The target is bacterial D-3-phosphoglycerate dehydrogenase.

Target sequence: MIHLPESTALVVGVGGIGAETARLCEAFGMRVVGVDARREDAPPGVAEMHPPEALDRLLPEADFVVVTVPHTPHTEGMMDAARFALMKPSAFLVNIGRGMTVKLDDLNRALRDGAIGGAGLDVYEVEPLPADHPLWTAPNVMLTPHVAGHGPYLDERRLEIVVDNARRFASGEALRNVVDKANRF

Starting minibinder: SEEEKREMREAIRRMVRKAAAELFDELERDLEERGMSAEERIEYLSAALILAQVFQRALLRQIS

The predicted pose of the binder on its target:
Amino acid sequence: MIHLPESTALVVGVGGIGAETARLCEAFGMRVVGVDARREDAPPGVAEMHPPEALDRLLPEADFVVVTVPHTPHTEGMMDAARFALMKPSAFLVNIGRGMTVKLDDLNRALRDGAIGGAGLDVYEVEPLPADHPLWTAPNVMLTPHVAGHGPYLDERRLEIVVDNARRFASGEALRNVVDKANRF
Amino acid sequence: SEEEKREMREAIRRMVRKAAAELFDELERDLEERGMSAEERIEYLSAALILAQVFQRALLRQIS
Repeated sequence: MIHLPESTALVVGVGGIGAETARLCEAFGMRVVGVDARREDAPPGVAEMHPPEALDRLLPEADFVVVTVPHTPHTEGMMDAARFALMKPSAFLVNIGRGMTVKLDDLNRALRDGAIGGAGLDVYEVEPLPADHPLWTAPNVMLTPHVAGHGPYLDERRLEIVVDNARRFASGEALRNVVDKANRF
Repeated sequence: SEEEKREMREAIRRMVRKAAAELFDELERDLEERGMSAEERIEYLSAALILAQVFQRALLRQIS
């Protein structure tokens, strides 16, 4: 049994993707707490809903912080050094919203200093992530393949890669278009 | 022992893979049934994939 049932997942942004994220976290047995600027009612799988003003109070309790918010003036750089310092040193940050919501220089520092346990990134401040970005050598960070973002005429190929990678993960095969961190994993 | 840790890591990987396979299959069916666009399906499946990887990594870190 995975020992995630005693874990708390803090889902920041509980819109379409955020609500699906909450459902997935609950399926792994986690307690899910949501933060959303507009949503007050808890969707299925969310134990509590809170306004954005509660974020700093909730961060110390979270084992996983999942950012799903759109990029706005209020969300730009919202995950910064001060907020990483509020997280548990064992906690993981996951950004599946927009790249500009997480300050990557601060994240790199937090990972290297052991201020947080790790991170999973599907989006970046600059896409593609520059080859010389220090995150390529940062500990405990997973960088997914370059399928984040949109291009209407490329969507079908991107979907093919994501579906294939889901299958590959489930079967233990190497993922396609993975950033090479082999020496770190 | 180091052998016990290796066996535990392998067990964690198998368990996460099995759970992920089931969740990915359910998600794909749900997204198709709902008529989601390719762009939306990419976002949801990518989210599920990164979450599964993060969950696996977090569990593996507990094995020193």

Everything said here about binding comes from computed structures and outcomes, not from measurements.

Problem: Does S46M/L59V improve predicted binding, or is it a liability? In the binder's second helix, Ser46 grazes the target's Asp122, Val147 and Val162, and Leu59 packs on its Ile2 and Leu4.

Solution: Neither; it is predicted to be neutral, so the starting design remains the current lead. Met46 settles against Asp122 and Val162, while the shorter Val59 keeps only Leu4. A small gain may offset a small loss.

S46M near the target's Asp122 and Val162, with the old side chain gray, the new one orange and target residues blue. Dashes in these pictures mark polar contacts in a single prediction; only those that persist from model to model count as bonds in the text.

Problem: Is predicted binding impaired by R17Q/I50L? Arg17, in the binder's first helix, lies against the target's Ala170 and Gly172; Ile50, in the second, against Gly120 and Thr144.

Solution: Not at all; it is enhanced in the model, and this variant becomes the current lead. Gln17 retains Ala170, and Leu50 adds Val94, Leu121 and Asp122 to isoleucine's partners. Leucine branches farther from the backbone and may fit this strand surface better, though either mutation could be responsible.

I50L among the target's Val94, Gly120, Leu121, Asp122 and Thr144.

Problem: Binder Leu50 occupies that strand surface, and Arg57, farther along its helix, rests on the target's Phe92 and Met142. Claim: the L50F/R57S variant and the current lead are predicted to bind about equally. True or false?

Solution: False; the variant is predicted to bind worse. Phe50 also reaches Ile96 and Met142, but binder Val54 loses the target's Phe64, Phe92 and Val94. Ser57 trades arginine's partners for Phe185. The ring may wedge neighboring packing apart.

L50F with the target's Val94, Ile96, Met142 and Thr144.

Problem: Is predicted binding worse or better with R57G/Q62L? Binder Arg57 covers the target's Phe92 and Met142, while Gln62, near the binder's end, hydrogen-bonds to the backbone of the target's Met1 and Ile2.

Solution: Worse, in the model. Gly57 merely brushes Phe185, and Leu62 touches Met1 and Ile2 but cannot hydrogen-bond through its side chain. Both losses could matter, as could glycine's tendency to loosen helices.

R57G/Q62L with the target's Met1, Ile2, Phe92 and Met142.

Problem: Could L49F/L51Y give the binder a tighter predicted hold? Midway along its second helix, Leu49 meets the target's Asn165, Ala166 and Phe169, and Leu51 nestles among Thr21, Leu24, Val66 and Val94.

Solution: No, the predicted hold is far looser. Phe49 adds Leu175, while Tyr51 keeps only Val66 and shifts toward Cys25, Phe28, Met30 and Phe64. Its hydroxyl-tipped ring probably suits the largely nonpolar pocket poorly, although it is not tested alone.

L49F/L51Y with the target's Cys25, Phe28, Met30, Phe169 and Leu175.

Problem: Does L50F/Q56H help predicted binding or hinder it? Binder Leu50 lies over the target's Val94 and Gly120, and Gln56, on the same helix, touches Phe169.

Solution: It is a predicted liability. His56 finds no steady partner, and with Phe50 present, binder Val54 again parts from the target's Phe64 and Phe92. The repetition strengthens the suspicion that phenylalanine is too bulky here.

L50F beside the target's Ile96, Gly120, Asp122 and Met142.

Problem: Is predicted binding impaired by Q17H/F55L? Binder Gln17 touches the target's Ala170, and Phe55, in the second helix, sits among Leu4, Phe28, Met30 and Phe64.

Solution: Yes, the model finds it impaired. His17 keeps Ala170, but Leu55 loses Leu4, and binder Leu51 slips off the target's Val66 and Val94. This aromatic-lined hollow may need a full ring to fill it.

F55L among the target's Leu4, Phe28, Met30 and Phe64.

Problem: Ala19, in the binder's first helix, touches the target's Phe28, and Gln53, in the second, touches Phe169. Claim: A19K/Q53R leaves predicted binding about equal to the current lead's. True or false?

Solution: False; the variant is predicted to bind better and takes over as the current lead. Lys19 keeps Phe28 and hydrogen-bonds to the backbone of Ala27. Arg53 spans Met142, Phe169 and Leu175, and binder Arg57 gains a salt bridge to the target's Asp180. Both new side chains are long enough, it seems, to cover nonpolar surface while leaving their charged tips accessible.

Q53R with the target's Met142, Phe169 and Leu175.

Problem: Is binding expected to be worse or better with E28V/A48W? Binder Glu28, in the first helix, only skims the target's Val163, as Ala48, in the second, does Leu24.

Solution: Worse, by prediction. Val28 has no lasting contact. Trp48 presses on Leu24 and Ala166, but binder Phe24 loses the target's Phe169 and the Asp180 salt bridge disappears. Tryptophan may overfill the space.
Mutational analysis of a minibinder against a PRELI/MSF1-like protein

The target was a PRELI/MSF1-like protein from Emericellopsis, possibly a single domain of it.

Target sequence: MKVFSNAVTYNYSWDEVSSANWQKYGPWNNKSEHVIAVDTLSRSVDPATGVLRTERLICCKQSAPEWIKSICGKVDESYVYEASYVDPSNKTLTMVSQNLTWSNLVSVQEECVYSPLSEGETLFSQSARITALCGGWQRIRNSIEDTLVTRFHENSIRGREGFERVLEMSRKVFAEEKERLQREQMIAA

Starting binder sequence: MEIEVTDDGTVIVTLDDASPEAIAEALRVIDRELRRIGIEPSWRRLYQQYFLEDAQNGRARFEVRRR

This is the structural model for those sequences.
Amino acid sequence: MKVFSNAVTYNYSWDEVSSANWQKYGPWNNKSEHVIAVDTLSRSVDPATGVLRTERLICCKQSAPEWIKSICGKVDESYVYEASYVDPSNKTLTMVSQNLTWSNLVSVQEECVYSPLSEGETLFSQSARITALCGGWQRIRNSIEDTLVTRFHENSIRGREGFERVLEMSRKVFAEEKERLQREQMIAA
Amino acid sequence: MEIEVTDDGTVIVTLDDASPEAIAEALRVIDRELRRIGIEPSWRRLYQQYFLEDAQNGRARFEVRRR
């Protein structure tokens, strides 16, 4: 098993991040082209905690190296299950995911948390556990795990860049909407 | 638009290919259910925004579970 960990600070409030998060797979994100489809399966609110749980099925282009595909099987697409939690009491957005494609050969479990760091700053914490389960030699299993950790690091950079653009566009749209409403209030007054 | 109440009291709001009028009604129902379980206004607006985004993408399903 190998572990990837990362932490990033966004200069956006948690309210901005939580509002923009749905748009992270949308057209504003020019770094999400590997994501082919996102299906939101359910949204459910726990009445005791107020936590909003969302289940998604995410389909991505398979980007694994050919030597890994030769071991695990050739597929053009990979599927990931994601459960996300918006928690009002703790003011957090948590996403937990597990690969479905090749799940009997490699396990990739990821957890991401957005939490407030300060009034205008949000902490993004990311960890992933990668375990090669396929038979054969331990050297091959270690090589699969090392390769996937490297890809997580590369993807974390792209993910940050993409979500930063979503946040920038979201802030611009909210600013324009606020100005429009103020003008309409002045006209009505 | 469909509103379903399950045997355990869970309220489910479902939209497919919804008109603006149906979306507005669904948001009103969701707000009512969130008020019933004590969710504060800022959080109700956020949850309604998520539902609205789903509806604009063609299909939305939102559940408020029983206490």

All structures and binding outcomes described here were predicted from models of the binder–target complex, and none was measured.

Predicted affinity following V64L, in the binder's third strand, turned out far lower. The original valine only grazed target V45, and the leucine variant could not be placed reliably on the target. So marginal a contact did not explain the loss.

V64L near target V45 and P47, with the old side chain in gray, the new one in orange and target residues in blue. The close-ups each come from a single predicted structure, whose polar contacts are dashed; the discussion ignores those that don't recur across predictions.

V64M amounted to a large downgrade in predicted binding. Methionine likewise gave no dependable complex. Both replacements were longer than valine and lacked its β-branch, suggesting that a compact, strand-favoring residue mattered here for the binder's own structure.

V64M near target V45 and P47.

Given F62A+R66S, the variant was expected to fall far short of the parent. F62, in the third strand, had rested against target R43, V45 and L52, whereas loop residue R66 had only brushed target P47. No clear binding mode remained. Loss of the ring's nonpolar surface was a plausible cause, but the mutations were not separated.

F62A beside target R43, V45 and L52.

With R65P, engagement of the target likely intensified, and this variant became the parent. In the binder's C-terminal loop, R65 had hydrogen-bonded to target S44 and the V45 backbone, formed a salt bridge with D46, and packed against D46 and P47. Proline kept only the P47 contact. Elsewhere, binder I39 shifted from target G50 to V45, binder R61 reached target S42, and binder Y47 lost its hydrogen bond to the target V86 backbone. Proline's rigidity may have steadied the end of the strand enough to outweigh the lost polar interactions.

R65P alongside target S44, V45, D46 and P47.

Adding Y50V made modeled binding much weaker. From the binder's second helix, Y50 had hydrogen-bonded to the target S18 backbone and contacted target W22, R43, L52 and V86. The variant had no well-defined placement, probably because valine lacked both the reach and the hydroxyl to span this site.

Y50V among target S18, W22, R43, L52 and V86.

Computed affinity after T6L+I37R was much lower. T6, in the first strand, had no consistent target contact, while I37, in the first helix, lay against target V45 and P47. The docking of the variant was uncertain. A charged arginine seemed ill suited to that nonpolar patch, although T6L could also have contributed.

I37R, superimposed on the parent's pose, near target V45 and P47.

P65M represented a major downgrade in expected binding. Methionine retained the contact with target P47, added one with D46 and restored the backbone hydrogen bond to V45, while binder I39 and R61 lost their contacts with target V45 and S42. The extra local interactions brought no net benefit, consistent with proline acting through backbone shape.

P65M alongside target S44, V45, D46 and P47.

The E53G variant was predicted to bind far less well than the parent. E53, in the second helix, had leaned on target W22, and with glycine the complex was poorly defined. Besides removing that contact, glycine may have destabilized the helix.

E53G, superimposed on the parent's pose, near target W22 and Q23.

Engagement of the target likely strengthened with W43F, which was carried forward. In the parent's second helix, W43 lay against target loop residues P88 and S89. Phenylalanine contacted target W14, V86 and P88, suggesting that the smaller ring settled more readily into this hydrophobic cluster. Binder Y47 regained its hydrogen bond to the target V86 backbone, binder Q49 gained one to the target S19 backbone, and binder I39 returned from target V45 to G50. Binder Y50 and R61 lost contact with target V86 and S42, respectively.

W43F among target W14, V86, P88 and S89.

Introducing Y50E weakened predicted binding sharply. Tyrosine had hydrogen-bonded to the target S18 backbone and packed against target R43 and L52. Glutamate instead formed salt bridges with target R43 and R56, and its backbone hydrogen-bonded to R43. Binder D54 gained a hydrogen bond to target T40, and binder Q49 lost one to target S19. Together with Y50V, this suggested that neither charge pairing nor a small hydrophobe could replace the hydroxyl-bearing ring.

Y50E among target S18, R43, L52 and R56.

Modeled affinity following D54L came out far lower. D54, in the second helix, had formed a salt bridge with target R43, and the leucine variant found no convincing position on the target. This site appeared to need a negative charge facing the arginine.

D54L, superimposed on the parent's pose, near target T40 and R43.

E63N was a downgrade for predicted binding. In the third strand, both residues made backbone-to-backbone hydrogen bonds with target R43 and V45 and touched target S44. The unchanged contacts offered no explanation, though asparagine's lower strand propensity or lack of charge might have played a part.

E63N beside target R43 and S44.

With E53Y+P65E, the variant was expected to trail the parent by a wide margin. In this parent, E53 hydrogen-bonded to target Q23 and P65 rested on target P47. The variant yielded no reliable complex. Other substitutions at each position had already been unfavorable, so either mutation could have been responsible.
___
■ WORK INSTRUCTIONS:
Write out exactly the lines above between the line with "Solution: It is" and the line with "Q53R with the", inclusive, and nothing beyond them.

■ TASK RESULT:
Solution: It is a predicted liability. His56 finds no steady partner, and with Phe50 present, binder Val54 again parts from the target's Phe64 and Phe92. The repetition strengthens the suspicion that phenylalanine is too bulky here.

L50F beside the target's Ile96, Gly120, Asp122 and Met142.

Problem: Is predicted binding impaired by Q17H/F55L? Binder Gln17 touches the target's Ala170, and Phe55, in the second helix, sits among Leu4, Phe28, Met30 and Phe64.

Solution: Yes, the model finds it impaired. His17 keeps Ala170, but Leu55 loses Leu4, and binder Leu51 slips off the target's Val66 and Val94. This aromatic-lined hollow may need a full ring to fill it.

F55L among the target's Leu4, Phe28, Met30 and Phe64.

Problem: Ala19, in the binder's first helix, touches the target's Phe28, and Gln53, in the second, touches Phe169. Claim: A19K/Q53R leaves predicted binding about equal to the current lead's. True or false?

Solution: False; the variant is predicted to bind better and takes over as the current lead. Lys19 keeps Phe28 and hydrogen-bonds to the backbone of Ala27. Arg53 spans Met142, Phe169 and Leu175, and binder Arg57 gains a salt bridge to the target's Asp180. Both new side chains are long enough, it seems, to cover nonpolar surface while leaving their charged tips accessible.

Q53R with the target's Met142, Phe169 and Leu175.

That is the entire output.